Właśnie zakończył mi się mój kilkumiesięczny związek – relacja – miłość, różnie to ludzie nazywają, i pewnie dlatego też różne rzeczy mają na myśli – w każdym razie chwila! nie chcę tak pisać, bo to wiadomo? Bo jeszcze zaklnę tym los, bo może jednak za chwilę coś się odmieni, gdzieś coś, magicznym sposobem, może jednak jakiś cudowny sms zstąpi z nieba i całą sytuację odmieni o sto osiemdziesiąt stopni, może jakiś telefon nagle, na pojednanie, na zgodę, na przeproszenie wzajemne i wybaczenie, może choćby emotikon na messengerze, albo wspólne zdjęcie na instagramie? Nadstawiam uszy, żeby wyczekiwać. Gdzie jesteś, znaku z niebios? Gdzie? To ja, Małgosia, czekam na Ciebie i nie piszę, ani nie dzwonię, ani też nie wysyłam nic w wielkiej nadziei, że ty zrobisz to za mnie. Ale że jak to? Brak mi proaktywności? Brak mi decyzyjności? Brak mi inicjatywy? Jaki to brak? Na jaki brak cierpię tym razem? Brak środków na koncie? Brak inwencji twórczej? Brak zaplecza sentymentalnego? Dlaczego nic nie zrobię i pozwalam, żeby miłość mojego życia odeszła, wstąpiła do podziemnej galerii byłych chłopaków, kochanków, czasem nawet przyszłych-niedoszłych mężów? 

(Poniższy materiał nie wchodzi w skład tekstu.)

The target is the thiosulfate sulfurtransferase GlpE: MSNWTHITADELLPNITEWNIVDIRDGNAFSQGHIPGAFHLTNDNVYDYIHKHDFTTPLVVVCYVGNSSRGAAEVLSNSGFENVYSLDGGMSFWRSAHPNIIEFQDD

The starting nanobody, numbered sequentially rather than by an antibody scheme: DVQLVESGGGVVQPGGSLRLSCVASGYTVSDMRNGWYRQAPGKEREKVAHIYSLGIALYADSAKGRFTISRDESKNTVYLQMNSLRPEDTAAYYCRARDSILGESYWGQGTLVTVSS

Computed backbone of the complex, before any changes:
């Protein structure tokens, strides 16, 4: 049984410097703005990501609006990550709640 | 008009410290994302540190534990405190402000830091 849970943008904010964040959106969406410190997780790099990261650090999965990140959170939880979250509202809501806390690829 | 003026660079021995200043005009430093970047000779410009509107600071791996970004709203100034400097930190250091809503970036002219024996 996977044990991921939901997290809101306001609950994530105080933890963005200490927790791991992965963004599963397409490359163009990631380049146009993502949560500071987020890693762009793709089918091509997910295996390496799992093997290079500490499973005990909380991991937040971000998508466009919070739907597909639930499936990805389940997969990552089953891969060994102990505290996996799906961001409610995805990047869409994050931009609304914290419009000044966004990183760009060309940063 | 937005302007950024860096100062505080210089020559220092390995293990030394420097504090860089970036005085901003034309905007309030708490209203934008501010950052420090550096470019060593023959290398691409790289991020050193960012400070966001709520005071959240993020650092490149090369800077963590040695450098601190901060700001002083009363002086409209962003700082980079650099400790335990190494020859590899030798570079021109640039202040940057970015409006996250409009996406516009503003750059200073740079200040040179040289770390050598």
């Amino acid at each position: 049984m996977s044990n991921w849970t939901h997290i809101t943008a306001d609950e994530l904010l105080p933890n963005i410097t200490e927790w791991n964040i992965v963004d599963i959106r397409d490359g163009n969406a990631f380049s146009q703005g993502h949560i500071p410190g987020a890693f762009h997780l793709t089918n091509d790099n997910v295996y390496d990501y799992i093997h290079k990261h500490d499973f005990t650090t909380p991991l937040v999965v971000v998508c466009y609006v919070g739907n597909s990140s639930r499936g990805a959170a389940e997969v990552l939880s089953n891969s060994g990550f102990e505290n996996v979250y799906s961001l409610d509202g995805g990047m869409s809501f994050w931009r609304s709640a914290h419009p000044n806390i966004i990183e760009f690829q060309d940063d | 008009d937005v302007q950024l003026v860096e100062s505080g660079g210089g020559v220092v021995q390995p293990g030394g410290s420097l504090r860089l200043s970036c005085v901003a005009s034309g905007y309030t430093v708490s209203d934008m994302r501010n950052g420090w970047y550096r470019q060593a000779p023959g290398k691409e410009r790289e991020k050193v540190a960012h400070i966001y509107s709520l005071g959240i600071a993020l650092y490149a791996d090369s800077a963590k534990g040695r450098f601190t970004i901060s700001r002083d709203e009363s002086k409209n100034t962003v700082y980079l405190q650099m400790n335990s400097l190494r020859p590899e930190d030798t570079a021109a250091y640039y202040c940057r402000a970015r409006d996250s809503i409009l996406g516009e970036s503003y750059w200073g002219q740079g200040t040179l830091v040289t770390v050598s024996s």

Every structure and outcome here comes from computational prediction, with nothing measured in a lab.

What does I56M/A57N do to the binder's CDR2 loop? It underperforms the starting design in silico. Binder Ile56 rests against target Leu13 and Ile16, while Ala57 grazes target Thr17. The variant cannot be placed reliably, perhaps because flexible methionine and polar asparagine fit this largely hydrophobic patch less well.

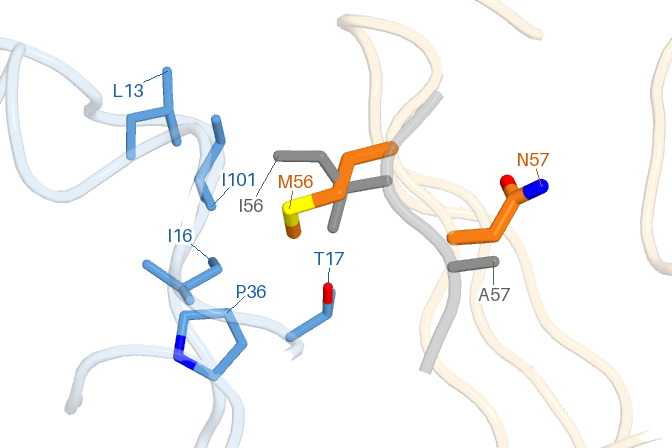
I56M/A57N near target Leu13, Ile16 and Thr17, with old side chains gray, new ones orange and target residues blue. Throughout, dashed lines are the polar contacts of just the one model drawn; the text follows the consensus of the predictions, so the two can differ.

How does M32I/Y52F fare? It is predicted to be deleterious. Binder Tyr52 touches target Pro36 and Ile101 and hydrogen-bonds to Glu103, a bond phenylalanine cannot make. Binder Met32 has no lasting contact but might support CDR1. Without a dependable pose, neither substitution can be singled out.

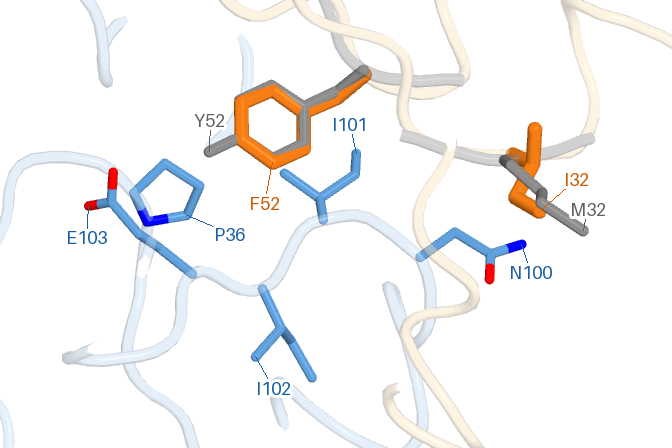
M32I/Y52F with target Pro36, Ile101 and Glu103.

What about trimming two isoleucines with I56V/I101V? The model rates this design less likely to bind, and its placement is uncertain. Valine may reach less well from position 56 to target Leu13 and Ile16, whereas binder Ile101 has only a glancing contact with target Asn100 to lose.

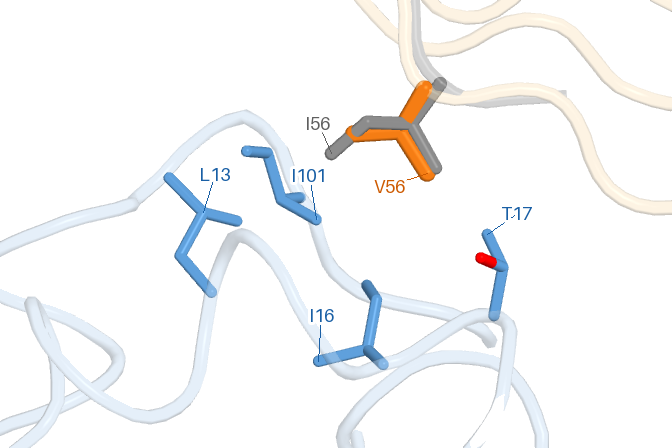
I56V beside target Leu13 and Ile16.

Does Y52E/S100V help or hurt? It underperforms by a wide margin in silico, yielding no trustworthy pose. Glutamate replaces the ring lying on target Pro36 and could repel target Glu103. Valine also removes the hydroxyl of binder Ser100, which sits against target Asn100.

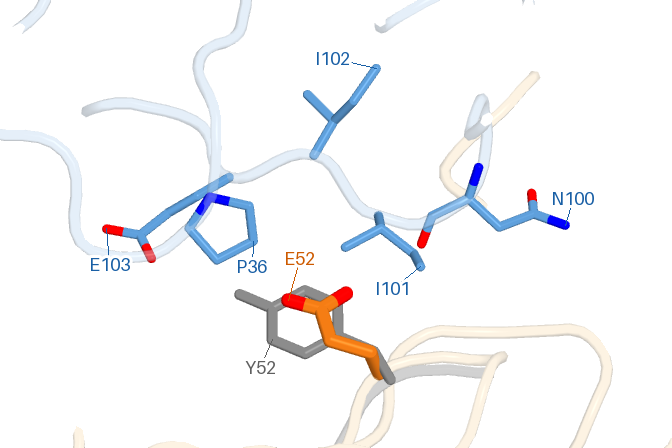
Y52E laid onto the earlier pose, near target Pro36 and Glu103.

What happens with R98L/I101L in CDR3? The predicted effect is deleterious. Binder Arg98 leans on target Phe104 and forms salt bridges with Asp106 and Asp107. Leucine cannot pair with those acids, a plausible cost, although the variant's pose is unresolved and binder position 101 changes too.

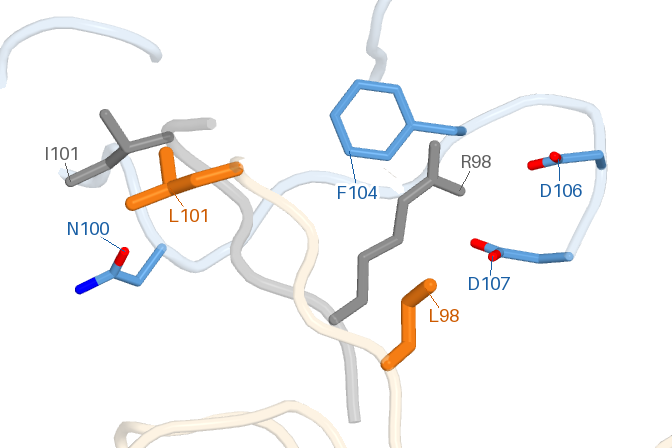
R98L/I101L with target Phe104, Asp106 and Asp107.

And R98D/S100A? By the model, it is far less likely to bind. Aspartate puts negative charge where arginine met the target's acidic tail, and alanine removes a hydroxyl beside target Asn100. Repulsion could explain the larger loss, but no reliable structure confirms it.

„Bo to jest tak”, mówi aktorka w jednym z warszawskich teatrów, „jak z tym kawałem, co go sobie nagle przypominasz, leżąc na kanapie. Kawał wydaje ci się bardzo śmieszny i masz wielką ochotę zapisać go gdzieś, w notatniku, czy na kartce, czy chociażby w kalendarzu z adresami. No ale właśnie leżysz na kanapie, a długopis jest w innym pokoju, niedaleko, ale jednak: żeby zapisać przypomniany kawał, musisz się podnieść z kanapy. Więc w gruncie rzeczy zaczynasz sam siebie przekonywać, że może ten kawał wcale nie jest taki śmieszny, że nie trzeba go wcale zapisywać. No i tak przekonujesz siebie i przekonujesz. No i tak. No i właśnie. No i w końcu dochodzisz do wniosku, że wolisz jednak dalej leżeć na kanapie…” No i tak samo z tymi chłopami. No było fajnie, milutko, no ale czas się rozstać, no bo kto by się tam zrywał z kanapy od razu: „żyjemy w czasach bez poświęceń, żyjemy w czasach, kiedy nikt nie zabija się z miłości” (Rene Pollesh, „Californii/Grace Slick”). Głos intuicji zagłuszył spotify i silence disco, a romantyzm niedaleko upadł od reumatyzmu. 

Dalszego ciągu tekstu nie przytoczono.